Kollagen besteht aus einer vernetzten Struktur, die einigen natürlichen Eigenschaften des menschlichen Bindegewebes bereits recht nahe kommt. Allerdings ist das Hydrokolloid bei Körpertemperatur nicht stabil, sondern verflüssigt sich. Also mussten die Forschenden einen Weg finden, der Gelatine zusätzliche Eigenschaften zu verleihen.

Elastische Haftkraft

Die elastische Haftkraft der Muschelseide liegt am Zusammenspiel der darin enthaltenen Eiweiße. Die wogenden Kräfte unter Wasser sind vergleichbar mit den Bewegungen, die der pulsierende Herzmuskel verursacht. Das ließ die Muschelseide als geeignetes Vorbild für den Kleber für das Herzmuskelgewebe erscheinen.
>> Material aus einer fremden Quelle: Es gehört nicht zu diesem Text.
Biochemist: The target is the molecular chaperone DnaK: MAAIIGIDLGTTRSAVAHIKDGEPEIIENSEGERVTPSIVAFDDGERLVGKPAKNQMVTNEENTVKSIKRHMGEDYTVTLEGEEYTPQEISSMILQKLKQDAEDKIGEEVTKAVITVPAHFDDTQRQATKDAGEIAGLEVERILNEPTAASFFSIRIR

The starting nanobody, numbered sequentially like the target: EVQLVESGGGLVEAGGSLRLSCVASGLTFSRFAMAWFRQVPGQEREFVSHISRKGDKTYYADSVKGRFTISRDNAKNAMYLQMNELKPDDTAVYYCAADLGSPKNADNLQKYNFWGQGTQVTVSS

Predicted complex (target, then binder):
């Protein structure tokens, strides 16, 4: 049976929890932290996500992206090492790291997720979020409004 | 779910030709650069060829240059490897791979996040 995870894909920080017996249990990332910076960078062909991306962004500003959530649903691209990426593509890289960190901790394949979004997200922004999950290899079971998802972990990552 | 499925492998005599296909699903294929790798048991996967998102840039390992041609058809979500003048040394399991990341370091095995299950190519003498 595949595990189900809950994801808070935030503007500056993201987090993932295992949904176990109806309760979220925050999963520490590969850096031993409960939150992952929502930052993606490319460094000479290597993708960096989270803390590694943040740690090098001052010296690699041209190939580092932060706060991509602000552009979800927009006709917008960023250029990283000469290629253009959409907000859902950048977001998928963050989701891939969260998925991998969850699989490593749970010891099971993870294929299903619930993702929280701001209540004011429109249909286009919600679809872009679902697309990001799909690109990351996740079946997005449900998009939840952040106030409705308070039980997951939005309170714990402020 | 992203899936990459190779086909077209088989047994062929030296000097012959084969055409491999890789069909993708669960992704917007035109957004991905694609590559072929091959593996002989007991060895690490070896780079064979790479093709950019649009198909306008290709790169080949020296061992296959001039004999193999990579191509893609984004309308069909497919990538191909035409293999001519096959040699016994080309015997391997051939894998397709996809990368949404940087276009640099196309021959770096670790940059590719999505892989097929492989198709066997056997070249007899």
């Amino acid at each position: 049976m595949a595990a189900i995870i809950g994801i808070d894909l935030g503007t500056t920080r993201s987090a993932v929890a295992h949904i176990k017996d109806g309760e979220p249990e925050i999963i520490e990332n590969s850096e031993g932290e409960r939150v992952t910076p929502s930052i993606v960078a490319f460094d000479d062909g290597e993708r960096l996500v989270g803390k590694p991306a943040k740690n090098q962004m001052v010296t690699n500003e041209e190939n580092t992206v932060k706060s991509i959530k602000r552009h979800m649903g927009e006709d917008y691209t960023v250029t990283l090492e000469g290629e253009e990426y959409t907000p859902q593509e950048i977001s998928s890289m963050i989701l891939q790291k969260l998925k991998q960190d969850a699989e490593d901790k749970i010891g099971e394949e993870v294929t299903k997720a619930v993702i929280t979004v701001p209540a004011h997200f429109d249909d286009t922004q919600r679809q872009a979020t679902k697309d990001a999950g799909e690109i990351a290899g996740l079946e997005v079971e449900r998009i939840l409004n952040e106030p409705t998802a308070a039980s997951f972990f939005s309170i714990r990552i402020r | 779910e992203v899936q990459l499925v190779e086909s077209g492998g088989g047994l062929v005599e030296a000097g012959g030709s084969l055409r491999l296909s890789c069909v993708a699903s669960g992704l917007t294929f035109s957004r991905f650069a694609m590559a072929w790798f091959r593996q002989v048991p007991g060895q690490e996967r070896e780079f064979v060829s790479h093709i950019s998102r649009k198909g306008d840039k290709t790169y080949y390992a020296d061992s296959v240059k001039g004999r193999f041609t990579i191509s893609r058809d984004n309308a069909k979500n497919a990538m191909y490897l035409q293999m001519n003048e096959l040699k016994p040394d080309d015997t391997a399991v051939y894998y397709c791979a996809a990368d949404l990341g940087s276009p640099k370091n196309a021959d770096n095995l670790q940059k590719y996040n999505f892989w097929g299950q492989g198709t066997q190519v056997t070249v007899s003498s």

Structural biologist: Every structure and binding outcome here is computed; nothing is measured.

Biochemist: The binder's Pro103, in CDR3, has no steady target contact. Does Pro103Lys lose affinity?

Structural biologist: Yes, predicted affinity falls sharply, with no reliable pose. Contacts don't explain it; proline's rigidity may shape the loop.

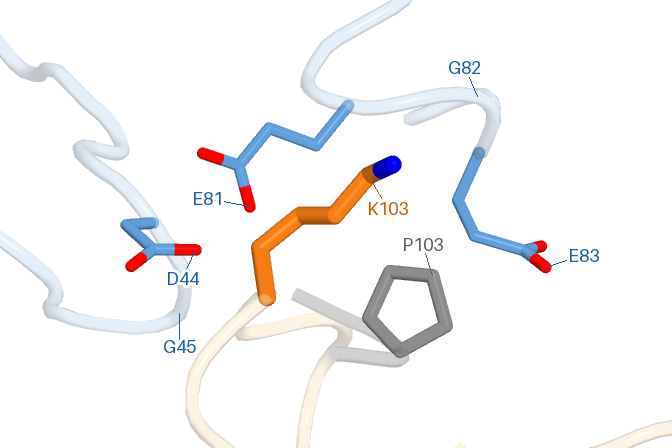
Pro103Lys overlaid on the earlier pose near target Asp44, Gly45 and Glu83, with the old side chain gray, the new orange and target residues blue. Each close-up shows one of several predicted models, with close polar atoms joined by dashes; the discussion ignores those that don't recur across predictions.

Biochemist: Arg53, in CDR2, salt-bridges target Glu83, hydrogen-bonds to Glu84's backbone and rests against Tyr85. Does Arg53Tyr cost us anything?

Toncellis Team kombinierte die Gelatine-Biopolymere mit funktionellen chemischen Einheiten, die jenen der Muschelseide-Eiweiße mfp-3 und mfp-6 gleichen. In der Anwendung dieses Gelatine-Muschelseide-Gels vernetzen sich die Strukturproteine und schaffen eine stabile Verbindung der Wundflächen.

Gewebeverträglich

Wie gut der neuartige Kleber tatsächlich klebt, haben die Forschenden bereits in Laborexperimenten untersucht. Dabei zeigte sich, dass der Kleber einem Druck, der dem menschlichen Blutdruck entspricht, standhält, erklärt der Empa-Forscher Kongchang Wei. Auch Zellkultur-Experimente bestätigen dessen gute Gewebeverträglichkeit. Jetzt soll der Kleber raschestmöglich zur klinischen Anwendung gebracht werden.